Lübnan’ın Hedefi: İsrail İşgalini Sona Erdirecek Adımlar
Lübnan Meclisi’nde çarşamba günü gerçekleştirilen oylamada, 128 milletvekilinden 95’inin desteğini alarak güvenoyu alan Selam hükümeti, büyük bir çoğunlukla göreve başladı.
Başbakan Nevvaf Selam’ın liderliğindeki yeni hükümet programında, önceki yönetimlerin kullandığı “direniş” ifadesi yerine, “kendini savunma hakkına sahip olduğu” vurgusu yer alıyor. Bu, Lübnan’ın güvenliğini sağlama konusundaki kararlılığını gösteriyor.
Selam, tarafsız bir hükümet oluşturma hedefiyle, kabinesini daha çok bağımsız isimlerle şekillendirdi. Hükümetteki 24 bakanın 11’i bağımsızlardan oluşurken, diğer bakanlar ise partiler tarafından önerilen ancak parti mensubiyeti bulunmayan teknokratlardan seçildi.
Hizbullah’ın Etkisini Sınırlama Çabası
Meclis’te hükümet programını açıklayan Selam, önceliklerinin İsrail işgalini sona erdirmek ve “silahı devlet tekeline almak” olduğunu belirtti. Hükümet, Lübnan’ın egemenliğini sağlamak için kararlı adımlar atacağını vurguladı.
Lübnan’da Hizbullah gibi çeşitli siyasi grupların silahlı unsurları bulunuyor. Selam, “Silah sadece devletin tekelindedir. Biz, savaş ve barış kararını verecek bir devlet istiyoruz.” diyerek, güvenlik konusundaki kararlılığını ortaya koydu.

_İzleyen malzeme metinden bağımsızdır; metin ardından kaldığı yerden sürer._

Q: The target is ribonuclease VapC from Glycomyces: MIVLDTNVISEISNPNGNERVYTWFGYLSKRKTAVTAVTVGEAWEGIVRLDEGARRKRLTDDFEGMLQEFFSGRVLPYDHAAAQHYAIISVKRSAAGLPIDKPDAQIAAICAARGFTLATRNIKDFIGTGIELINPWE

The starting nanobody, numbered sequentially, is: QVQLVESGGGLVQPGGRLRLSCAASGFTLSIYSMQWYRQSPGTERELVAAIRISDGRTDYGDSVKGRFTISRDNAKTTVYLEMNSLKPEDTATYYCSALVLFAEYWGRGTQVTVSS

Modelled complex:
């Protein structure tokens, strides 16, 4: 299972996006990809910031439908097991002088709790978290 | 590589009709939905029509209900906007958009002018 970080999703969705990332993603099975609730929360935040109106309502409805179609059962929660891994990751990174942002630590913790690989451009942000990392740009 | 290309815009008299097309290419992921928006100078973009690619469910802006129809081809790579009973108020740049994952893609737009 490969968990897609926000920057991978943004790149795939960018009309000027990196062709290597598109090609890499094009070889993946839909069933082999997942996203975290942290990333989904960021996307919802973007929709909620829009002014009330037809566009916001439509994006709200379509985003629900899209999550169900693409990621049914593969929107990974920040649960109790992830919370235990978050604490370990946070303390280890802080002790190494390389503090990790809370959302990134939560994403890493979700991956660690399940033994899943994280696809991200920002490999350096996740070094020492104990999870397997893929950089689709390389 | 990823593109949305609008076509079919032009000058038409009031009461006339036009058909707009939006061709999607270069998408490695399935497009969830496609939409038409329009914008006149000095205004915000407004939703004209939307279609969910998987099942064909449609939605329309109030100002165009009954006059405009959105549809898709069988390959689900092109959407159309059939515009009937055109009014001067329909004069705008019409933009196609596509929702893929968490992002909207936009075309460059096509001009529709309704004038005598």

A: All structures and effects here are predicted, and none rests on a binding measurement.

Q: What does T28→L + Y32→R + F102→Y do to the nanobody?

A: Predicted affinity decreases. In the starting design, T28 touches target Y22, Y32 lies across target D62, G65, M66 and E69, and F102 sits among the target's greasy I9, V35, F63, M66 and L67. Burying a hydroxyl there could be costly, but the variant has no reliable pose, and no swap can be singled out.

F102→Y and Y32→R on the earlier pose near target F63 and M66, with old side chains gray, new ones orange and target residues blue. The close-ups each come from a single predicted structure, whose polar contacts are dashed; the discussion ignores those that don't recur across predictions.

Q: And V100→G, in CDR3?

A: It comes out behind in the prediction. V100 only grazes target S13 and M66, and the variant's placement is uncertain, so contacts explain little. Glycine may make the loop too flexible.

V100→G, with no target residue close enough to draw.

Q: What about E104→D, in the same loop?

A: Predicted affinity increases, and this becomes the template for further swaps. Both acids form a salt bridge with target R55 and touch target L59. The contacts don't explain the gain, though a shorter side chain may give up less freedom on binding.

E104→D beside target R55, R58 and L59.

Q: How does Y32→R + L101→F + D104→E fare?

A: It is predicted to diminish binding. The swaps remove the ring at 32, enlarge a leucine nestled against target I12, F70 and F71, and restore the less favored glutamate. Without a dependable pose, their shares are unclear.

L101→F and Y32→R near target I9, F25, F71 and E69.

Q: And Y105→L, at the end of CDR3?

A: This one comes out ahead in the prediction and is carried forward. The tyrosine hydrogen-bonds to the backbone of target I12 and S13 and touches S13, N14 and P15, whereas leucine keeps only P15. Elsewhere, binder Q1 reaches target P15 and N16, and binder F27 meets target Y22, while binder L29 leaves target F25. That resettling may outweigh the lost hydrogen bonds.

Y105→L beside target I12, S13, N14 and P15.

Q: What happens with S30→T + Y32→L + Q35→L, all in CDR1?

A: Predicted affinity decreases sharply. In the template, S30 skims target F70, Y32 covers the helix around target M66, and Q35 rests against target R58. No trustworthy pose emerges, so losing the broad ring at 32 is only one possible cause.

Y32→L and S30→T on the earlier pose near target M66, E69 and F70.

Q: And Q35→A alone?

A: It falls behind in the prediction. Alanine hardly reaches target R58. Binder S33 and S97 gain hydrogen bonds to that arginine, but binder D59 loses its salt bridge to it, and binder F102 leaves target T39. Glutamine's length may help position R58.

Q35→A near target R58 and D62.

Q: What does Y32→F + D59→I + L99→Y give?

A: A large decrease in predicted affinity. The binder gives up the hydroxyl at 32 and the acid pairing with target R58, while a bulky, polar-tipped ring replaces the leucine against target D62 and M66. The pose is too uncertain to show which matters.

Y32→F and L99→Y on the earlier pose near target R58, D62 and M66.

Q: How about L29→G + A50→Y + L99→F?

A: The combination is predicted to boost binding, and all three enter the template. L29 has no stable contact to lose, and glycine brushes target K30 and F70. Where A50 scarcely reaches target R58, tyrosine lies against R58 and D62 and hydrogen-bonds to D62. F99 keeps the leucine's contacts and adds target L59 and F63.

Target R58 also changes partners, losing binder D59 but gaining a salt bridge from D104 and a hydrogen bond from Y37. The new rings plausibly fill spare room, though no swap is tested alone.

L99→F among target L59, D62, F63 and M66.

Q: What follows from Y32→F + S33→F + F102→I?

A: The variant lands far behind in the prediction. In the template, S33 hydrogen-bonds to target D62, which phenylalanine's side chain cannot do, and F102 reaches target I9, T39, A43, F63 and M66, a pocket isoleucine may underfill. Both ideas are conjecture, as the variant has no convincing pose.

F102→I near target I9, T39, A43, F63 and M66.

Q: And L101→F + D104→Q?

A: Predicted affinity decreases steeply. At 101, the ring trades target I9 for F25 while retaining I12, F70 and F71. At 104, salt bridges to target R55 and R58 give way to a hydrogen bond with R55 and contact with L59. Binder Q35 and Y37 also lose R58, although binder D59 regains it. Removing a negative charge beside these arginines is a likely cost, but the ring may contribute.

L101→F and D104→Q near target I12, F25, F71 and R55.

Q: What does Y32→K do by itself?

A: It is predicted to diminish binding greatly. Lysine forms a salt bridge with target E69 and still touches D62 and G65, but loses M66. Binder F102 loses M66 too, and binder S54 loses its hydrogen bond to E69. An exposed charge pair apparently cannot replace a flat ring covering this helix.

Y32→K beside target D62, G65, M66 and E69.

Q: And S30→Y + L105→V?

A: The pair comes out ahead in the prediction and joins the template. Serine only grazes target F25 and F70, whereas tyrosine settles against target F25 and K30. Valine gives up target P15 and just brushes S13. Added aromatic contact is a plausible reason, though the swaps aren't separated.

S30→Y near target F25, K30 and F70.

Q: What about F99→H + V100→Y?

Aynı zamanda, Lübnan halkının özgürlüğünü ve temel haklarını koruma adına gerekli önlemleri alacaklarını ifade eden Selam, hükümetinin amacını “Lübnan topraklarını İsrail işgalinden kurtarmak ve devlet egemenliğini kendi güçleriyle genişletmek” olarak tanımladı. Güney Lübnan’da, İsrail’in işgal ettiği bölgelerde yıkım tespit edilmesi durumunda, yeniden inşa için özel bir fon oluşturulacağı vaadinde bulundu.
Lübnan’ın güneyinde, 8 Ekim 2023’ten bu yana İsrail ile Hizbullah arasında çatışmalar sürerken, 27 Eylül’de Hizbullah liderine yönelik suikast sonrası İsrail’in saldırılarını artırdığı belirtildi.

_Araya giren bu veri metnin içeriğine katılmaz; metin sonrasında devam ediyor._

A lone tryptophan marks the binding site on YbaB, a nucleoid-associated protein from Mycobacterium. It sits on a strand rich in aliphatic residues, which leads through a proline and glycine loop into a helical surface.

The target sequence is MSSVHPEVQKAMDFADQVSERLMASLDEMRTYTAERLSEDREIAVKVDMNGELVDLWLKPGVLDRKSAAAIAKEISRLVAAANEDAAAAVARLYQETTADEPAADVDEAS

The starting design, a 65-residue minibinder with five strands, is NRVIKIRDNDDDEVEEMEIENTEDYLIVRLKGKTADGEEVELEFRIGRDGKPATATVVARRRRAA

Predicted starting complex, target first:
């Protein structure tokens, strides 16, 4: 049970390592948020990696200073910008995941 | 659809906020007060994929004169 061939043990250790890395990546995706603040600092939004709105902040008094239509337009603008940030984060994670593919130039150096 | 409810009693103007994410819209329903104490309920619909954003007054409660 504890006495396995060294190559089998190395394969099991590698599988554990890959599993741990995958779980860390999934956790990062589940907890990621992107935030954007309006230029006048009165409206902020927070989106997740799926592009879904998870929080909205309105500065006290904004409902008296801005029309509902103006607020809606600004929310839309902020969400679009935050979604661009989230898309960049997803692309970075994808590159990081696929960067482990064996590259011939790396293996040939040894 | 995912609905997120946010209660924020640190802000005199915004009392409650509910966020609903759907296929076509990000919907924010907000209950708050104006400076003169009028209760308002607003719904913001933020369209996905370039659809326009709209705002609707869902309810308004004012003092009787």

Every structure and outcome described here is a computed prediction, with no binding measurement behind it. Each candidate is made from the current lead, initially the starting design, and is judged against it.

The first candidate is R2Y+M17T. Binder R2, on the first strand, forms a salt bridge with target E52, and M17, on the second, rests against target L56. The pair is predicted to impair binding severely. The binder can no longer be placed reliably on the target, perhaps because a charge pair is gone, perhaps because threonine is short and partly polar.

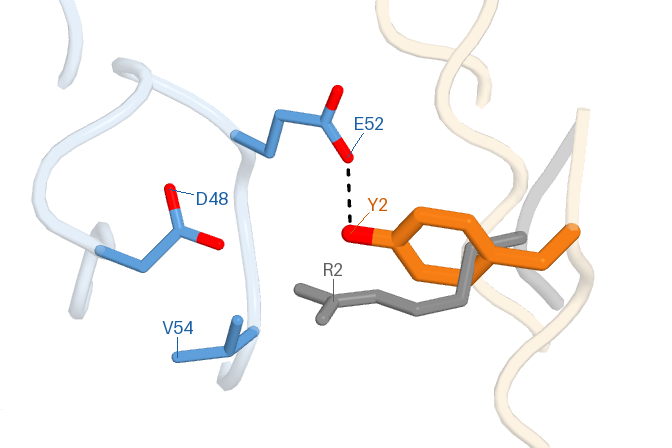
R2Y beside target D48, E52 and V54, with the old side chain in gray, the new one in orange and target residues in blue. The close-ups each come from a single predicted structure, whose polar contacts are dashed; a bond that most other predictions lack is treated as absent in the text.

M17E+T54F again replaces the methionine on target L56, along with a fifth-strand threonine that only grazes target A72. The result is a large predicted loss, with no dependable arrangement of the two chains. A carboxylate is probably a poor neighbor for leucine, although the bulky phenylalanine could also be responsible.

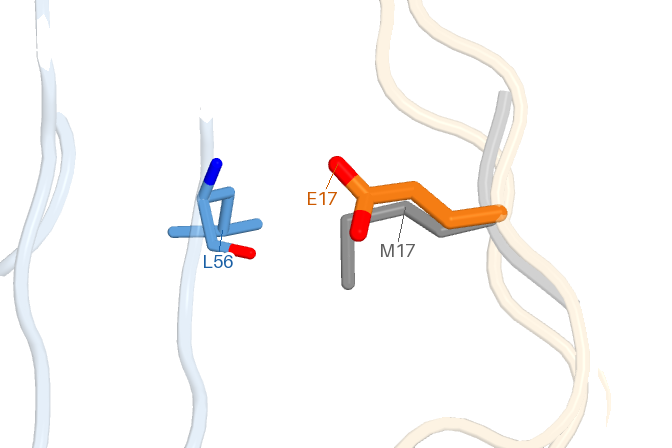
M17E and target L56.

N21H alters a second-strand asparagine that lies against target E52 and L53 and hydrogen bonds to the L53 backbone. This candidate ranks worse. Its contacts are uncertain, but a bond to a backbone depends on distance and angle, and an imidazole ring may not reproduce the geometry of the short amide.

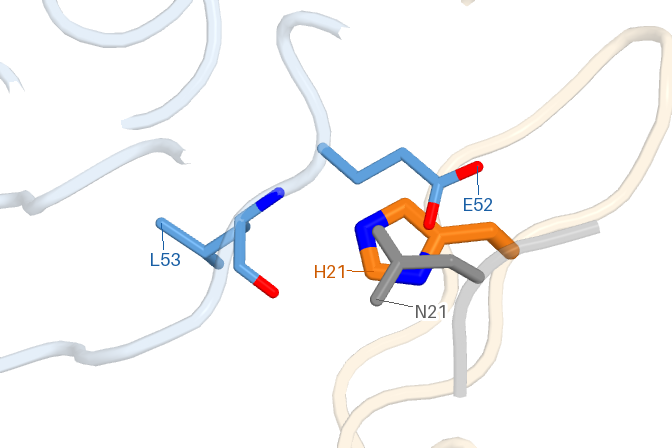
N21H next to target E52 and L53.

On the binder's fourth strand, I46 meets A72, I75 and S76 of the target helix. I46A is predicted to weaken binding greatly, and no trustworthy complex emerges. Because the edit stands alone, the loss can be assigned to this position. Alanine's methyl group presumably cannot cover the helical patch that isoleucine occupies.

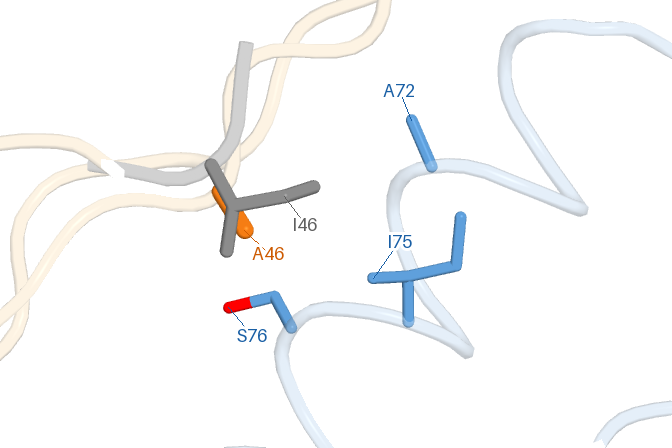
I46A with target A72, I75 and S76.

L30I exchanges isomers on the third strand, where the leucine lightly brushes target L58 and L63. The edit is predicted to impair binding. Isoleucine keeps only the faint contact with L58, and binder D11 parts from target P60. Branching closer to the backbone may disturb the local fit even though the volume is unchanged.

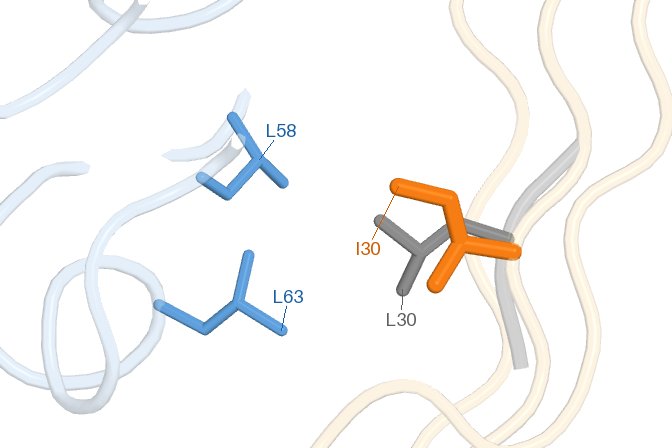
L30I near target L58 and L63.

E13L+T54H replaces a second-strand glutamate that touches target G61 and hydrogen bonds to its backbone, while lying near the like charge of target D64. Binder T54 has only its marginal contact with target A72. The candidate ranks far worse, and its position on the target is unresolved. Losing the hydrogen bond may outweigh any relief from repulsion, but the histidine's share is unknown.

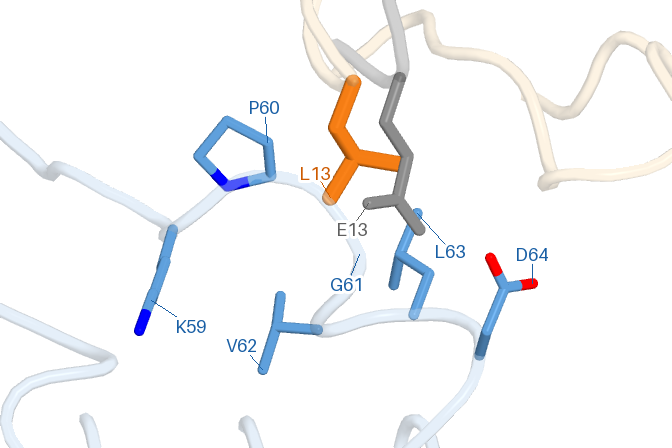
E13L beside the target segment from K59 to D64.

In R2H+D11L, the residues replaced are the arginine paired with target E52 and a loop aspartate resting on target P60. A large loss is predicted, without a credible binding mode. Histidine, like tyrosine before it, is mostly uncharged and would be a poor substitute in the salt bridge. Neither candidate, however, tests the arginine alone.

Başbakan Selam ve Maliye Bakanı Cabir
Başbakan Selam, Birleşmiş Milletler nezdinde Lübnan Daimi Temsilciliği ve BM Güvenlik Konseyi’nde önemli görevler üstlenmiş bir isim. Uluslararası Adalet Divanı Başkanlığı görevini yürüttükten sonra, tarafsız bir hükümet kurma hedefiyle göreve başladı.
Lübnan yasalarına göre, kararların büyük çoğunluğu Cumhurbaşkanı, Başbakan ve Maliye Bakanı’nın imzasıyla alınıyor. Bu nedenle, Maliye Bakanlığı kritik bir öneme sahip. Selam, Emel Hareketi tarafından önerilen, ancak parti mensubiyeti bulunmayan Yasin Cabir’i Maliye Bakanı olarak atadı.
Cabir, Lübnan’daki iç savaş sonrasında ülkesine döndükten sonra 1992’de milletvekili seçilmiş ve Refik Hariri hükümetinde Ekonomi Bakanı olarak görev yapmıştır.
Mikati Hükümetinin Yapısı
Nevvaf Selam hükümeti öncesinde 2021’den bu yana başbakanlık yapan Necib Mikati’nin hükümeti, bağımsızlar hariç 9 partiye mensup bakanlardan oluşuyordu. Mikati’nin kabinesinde Sünniler, Şiiler ve Hristiyanlar ile farklı mezheplerden bakanlar yer alıyordu.
Yeni Hükümette 11 Bakan “Bağımsız”
Selam’ın oluşturduğu hükümette 24 bakanın 11’i bağımsızlardan oluşuyor. Bu bakanların 5’i Sünni, geri kalanlar ise Hristiyan ve diğer partilerden gelen isimlerden oluşmaktadır.
Hristiyan Lübnan Güçleri Partisi’nin önerdiği 5 bakanın yanı sıra, diğer Hristiyan partilerden de kabinede yer alan isimler mevcut. Emel Hareketi ve Hizbullah’ın önerdiği iki bakan da bulunuyor.
Lübnan’da Din ve Mezheplere Dayalı Hükümet Kabinesi
Lübnan’daki hükümet yapısı, 1975’te başlayan iç savaşın ardından 1989’da imzalanan Taif Antlaşması ile şekillenmiştir. Bu antlaşmaya göre, 24 bakanlık ve Meclis’teki 128 sandalye Müslümanlar ve Hristiyanlar arasında eşit şekilde paylaşılmaktadır. Bakanlar Kurulu’nda yer alan 12 Müslüman ve 12 Hristiyan bakanın da farklı mezheplere ait olması zorunludur.
Bakanların farklı kimliklerden ve partilerden oluşması, ülkede uzlaşıyı zorlaştıran unsurlar arasında yer alıyor.